What Makes an Insurance Policy Full Coverage?
Demystify 'full coverage' insurance. This guide explains its key elements and how to tailor a policy that truly protects you.
Demystify 'full coverage' insurance. This guide explains its key elements and how to tailor a policy that truly protects you.
When seeking auto insurance, “full coverage” is a common term for a comprehensive policy. However, it does not refer to a single, standardized product. Instead, it signifies a combination of insurance types that offer broad protection against various risks, covering potential damages to your vehicle, injuries to others, and medical expenses. This article clarifies the individual components that generally constitute “full coverage” in auto insurance.
Liability coverage forms the foundation of nearly every auto insurance policy, protecting you financially if you are at fault for an accident. It is divided into two main parts: bodily injury liability and property damage liability. Bodily injury liability helps cover medical expenses, lost wages, and legal fees for other individuals injured in an accident you cause. This coverage applies to injuries sustained by people in other vehicles, pedestrians, or even unrelated passengers in your own car.

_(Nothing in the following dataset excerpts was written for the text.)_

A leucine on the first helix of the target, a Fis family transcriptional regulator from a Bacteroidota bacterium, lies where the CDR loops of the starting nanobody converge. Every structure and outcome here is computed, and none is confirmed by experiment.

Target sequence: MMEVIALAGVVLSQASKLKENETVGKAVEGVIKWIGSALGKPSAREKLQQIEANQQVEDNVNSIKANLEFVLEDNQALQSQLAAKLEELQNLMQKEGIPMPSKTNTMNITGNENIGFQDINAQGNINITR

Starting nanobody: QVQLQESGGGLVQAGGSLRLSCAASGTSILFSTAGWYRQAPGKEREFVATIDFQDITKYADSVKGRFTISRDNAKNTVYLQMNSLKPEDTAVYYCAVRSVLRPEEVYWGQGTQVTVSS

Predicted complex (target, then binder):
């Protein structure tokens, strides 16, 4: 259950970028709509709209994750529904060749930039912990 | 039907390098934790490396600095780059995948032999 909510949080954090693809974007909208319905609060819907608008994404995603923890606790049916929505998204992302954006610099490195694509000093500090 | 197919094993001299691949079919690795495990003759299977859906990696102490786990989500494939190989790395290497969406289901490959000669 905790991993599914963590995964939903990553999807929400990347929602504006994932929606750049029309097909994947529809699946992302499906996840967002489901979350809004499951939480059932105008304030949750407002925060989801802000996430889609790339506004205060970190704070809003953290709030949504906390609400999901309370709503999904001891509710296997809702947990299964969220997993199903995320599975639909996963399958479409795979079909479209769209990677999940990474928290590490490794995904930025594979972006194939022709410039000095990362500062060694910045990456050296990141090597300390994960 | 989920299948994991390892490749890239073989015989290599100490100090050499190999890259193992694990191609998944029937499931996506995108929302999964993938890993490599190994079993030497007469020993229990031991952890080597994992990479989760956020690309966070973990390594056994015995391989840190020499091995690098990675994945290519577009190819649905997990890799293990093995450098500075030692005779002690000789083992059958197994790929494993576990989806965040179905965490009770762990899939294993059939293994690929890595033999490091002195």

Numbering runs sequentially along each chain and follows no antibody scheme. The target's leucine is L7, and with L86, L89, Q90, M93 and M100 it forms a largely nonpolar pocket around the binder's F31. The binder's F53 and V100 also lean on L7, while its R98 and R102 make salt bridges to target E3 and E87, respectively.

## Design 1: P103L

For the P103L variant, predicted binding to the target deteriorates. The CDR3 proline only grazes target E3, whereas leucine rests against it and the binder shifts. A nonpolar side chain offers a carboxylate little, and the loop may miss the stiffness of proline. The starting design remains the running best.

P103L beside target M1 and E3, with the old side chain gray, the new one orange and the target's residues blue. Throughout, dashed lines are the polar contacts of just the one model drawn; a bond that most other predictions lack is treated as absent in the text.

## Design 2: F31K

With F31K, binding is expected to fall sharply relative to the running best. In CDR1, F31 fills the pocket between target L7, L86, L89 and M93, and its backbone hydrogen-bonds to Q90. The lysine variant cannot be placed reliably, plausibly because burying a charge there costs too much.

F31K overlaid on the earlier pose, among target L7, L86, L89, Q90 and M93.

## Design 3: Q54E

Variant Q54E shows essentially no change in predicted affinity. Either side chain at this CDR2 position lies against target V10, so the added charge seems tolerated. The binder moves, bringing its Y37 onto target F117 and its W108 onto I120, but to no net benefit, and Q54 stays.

Property damage liability covers the cost of repairing or replacing another person’s property damaged in an accident for which you are responsible. Most states mandate a minimum amount of both bodily injury and property damage liability coverage.
Collision coverage is designed to pay for damage to your own vehicle resulting from a collision, regardless of who is at fault. This includes incidents like hitting another vehicle, striking an object such as a tree or guardrail, or your car rolling over. If your vehicle is financed or leased, lenders often require collision coverage to protect their interest in the asset.

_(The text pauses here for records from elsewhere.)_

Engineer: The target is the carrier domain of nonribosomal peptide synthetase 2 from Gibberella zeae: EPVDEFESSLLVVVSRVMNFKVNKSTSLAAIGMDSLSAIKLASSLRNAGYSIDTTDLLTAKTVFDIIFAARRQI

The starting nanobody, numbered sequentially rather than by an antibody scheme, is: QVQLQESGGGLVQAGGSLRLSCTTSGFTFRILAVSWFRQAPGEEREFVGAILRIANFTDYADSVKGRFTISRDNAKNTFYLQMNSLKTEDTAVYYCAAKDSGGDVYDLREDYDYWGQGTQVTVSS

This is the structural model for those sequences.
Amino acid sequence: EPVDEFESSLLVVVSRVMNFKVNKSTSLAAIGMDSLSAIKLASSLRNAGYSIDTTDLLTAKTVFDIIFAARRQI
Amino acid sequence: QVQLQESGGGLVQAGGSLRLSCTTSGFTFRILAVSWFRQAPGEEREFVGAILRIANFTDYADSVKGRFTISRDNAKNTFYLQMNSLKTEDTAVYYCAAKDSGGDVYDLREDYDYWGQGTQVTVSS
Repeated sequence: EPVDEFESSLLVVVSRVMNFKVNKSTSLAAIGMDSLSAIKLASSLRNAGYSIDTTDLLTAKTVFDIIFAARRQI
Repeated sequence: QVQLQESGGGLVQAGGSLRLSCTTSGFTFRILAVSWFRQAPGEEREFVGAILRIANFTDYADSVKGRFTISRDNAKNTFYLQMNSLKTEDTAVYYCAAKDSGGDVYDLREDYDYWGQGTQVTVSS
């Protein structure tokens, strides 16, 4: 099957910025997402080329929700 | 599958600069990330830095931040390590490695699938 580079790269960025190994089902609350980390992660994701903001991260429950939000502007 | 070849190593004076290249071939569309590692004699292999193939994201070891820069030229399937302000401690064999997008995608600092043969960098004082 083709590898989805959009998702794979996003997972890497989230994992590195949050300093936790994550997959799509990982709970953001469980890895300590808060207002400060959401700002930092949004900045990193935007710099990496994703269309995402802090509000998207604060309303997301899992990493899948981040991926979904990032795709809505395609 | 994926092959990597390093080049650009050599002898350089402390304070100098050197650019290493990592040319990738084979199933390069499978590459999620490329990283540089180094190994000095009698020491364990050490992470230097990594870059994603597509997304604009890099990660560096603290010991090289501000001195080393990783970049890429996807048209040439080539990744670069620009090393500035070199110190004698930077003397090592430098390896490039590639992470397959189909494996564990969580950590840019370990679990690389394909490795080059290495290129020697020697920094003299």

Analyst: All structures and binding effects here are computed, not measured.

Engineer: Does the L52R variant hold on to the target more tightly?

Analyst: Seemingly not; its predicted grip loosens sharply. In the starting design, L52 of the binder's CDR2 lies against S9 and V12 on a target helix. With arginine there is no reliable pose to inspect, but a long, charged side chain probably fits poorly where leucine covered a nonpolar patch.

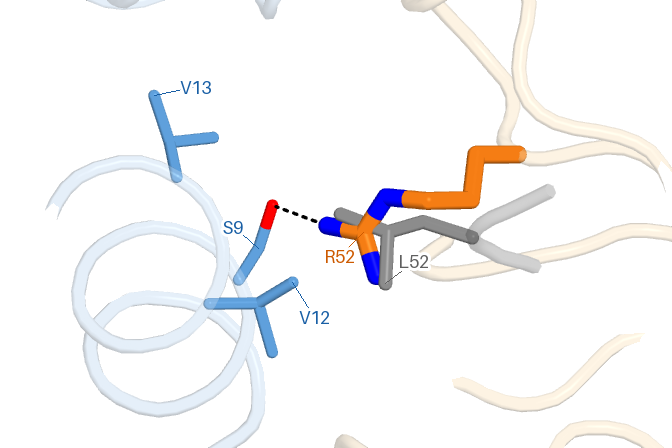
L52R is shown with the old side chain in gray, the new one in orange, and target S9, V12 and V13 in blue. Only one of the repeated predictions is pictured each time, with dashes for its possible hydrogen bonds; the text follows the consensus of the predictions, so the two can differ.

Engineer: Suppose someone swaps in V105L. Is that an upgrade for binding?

Comprehensive coverage, sometimes called “other than collision” coverage, protects your vehicle from damage caused by non-collision events. These events include theft, vandalism, fire, natural disasters like hail or floods, and striking an animal. Like collision coverage, comprehensive coverage may be required by a lender if your vehicle is leased or financed.
Beyond the core components, many “full coverage” policies include additional protections. Uninsured Motorist (UM) and Underinsured Motorist (UIM) coverage protect you if you are involved in an accident with a driver who has no insurance or insufficient insurance. UM coverage covers your medical bills and, in some states, property damage if the at-fault driver is uninsured or a hit-and-run driver. UIM coverage applies when the at-fault driver’s liability limits are not high enough to cover your total damages or medical expenses.

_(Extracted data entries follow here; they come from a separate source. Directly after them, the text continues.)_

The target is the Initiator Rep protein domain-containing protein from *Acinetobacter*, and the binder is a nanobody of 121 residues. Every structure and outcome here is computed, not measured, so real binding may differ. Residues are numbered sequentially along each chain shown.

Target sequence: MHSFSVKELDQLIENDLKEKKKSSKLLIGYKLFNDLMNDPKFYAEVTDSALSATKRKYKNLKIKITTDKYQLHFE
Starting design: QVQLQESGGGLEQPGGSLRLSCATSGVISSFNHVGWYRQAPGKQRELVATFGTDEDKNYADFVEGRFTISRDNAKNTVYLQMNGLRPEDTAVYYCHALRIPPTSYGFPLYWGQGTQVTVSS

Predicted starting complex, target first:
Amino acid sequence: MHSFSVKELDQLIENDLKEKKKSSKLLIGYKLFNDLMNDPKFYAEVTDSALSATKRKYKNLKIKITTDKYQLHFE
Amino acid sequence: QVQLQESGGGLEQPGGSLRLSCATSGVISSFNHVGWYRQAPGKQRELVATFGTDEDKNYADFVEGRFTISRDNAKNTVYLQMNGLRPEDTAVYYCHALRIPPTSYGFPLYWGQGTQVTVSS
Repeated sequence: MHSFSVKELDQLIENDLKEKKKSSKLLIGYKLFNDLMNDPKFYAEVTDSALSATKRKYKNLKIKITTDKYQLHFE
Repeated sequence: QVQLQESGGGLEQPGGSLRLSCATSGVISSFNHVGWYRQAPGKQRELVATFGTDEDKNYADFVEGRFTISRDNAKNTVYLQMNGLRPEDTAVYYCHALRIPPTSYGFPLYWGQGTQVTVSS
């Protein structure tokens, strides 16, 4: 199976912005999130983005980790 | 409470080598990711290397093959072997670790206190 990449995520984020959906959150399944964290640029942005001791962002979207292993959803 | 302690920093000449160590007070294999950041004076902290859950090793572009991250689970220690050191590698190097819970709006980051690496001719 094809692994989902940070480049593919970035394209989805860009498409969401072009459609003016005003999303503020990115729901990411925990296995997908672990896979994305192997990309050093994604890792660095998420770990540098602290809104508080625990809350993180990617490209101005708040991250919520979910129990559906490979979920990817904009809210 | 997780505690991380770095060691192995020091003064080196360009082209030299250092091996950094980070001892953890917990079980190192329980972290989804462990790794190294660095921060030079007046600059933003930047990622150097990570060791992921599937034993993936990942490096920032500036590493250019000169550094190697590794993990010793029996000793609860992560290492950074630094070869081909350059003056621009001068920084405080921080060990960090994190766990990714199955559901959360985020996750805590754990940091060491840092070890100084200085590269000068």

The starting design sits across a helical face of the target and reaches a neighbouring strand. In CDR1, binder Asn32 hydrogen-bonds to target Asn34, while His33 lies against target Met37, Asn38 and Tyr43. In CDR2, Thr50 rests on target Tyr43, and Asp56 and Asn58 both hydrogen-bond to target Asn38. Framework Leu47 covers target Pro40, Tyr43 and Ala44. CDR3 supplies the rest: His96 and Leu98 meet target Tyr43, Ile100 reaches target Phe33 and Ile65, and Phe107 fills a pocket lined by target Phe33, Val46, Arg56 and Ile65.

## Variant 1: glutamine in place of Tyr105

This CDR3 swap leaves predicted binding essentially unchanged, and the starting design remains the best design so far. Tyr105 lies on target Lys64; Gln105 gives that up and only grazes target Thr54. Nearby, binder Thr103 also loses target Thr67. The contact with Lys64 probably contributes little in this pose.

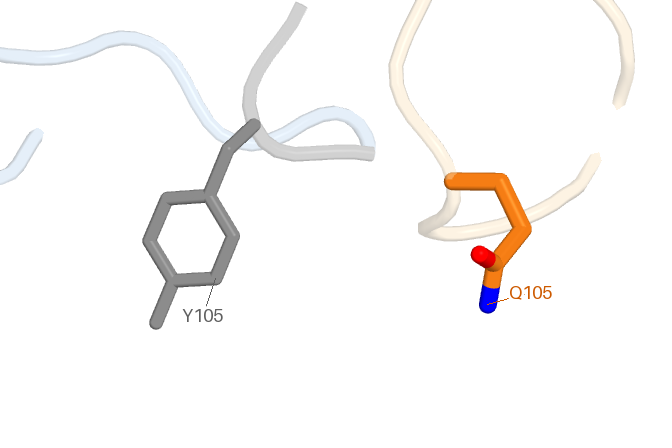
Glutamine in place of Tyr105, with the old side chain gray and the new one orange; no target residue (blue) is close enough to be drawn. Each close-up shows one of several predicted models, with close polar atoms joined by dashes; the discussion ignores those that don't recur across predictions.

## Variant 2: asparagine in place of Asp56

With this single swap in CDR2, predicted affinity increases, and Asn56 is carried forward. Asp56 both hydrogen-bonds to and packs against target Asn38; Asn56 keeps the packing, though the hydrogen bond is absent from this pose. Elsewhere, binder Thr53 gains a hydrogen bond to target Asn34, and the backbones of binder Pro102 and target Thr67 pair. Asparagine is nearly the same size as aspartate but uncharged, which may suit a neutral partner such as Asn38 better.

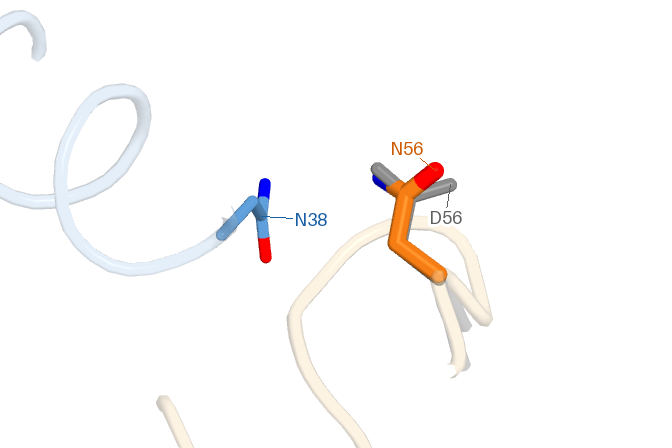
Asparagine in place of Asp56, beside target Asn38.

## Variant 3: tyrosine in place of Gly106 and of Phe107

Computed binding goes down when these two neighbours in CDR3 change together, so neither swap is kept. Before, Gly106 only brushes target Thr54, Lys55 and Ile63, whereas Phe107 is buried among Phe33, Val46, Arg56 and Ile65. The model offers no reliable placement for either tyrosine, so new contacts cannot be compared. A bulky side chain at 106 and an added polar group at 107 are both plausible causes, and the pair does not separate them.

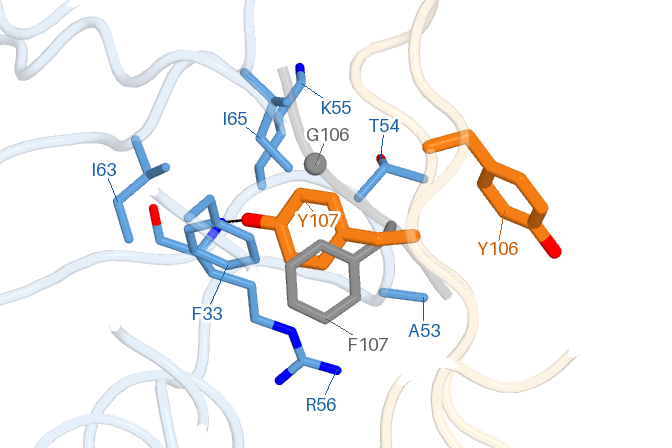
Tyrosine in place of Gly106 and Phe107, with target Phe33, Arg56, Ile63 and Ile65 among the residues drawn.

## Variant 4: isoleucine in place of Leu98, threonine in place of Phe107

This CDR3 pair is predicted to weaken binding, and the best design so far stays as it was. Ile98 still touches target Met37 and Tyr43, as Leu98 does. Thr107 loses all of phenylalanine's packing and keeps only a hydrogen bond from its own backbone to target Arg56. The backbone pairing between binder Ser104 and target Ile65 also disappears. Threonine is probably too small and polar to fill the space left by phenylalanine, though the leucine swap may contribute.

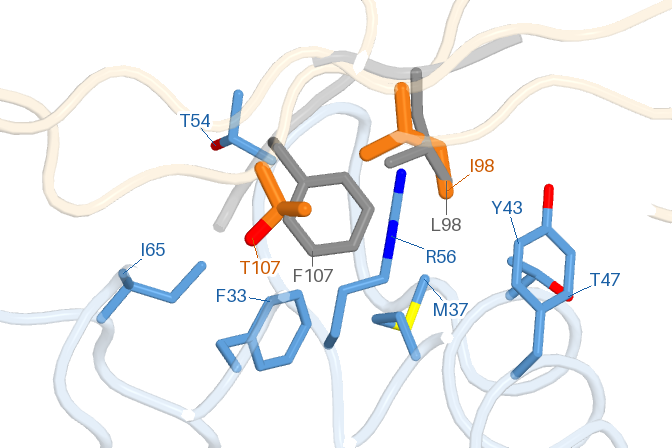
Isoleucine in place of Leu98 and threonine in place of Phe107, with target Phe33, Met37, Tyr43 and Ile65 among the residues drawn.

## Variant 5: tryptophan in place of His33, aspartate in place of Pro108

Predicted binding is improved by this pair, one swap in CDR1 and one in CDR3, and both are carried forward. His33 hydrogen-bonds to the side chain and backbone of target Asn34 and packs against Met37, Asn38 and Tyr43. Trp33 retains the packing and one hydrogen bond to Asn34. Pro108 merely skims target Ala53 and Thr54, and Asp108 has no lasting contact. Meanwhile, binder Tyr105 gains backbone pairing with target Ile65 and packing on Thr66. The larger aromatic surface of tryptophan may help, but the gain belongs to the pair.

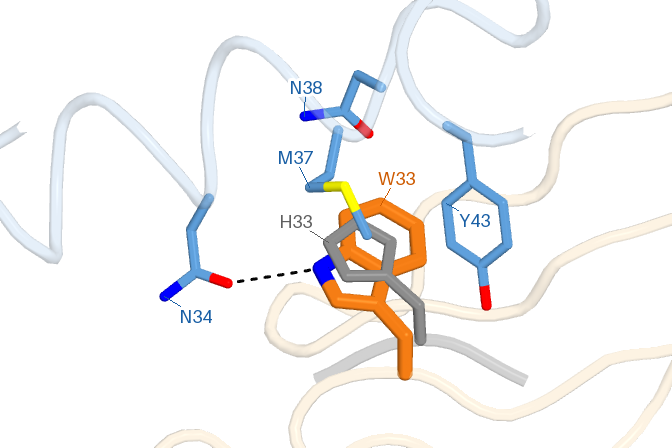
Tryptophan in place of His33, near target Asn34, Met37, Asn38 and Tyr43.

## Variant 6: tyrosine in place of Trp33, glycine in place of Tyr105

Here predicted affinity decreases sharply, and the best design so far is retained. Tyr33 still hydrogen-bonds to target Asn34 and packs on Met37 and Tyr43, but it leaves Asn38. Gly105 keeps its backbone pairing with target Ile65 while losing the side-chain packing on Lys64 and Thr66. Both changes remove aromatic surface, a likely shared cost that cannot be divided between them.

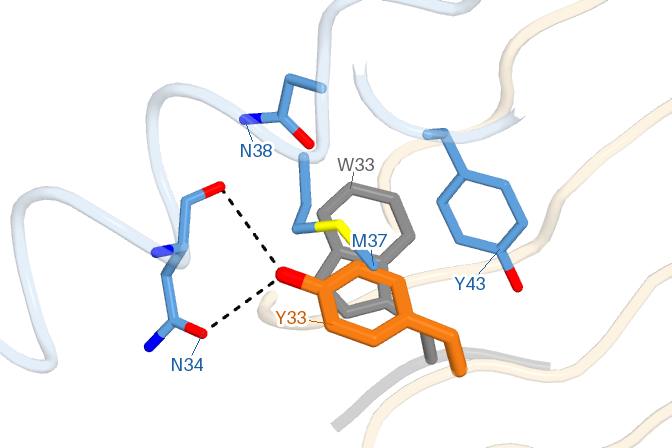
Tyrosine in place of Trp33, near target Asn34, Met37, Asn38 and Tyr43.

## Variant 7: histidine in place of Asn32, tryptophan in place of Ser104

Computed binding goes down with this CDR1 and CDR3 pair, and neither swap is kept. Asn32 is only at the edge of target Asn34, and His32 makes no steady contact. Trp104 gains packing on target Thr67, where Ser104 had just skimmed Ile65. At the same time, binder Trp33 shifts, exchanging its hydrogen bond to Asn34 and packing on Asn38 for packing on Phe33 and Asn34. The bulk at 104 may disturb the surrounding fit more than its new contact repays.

Medical Payments (MedPay) coverage and Personal Injury Protection (PIP) are two options that help cover medical expenses for you and your passengers, regardless of who caused the accident. MedPay covers medical bills, such as ambulance services, emergency room visits, and hospital care. PIP, which is often mandatory in “no-fault” states, offers broader protection, covering medical expenses, lost wages, and other related expenses.
Policyholders can tailor their “full coverage” by adjusting financial aspects and adding optional coverages. A deductible is the amount you agree to pay out of pocket before your insurance coverage begins to pay for a covered loss. Choosing a higher deductible generally results in lower monthly premiums. Conversely, a lower deductible means higher premiums but less out-of-pocket expense at the time of a claim.
Coverage limits represent the maximum amount your insurer will pay for a covered claim. Increasing liability limits beyond state minimums provides greater financial protection in the event of a significant accident.
Beyond these adjustments, popular add-ons include rental car reimbursement, which covers the cost of a rental vehicle while your car is repaired after a covered incident. Roadside assistance provides help with services like towing, jump-starts, or flat tire changes. Another option is gap insurance, which covers the difference between your vehicle’s actual cash value and the amount you still owe on a loan if your car is totaled.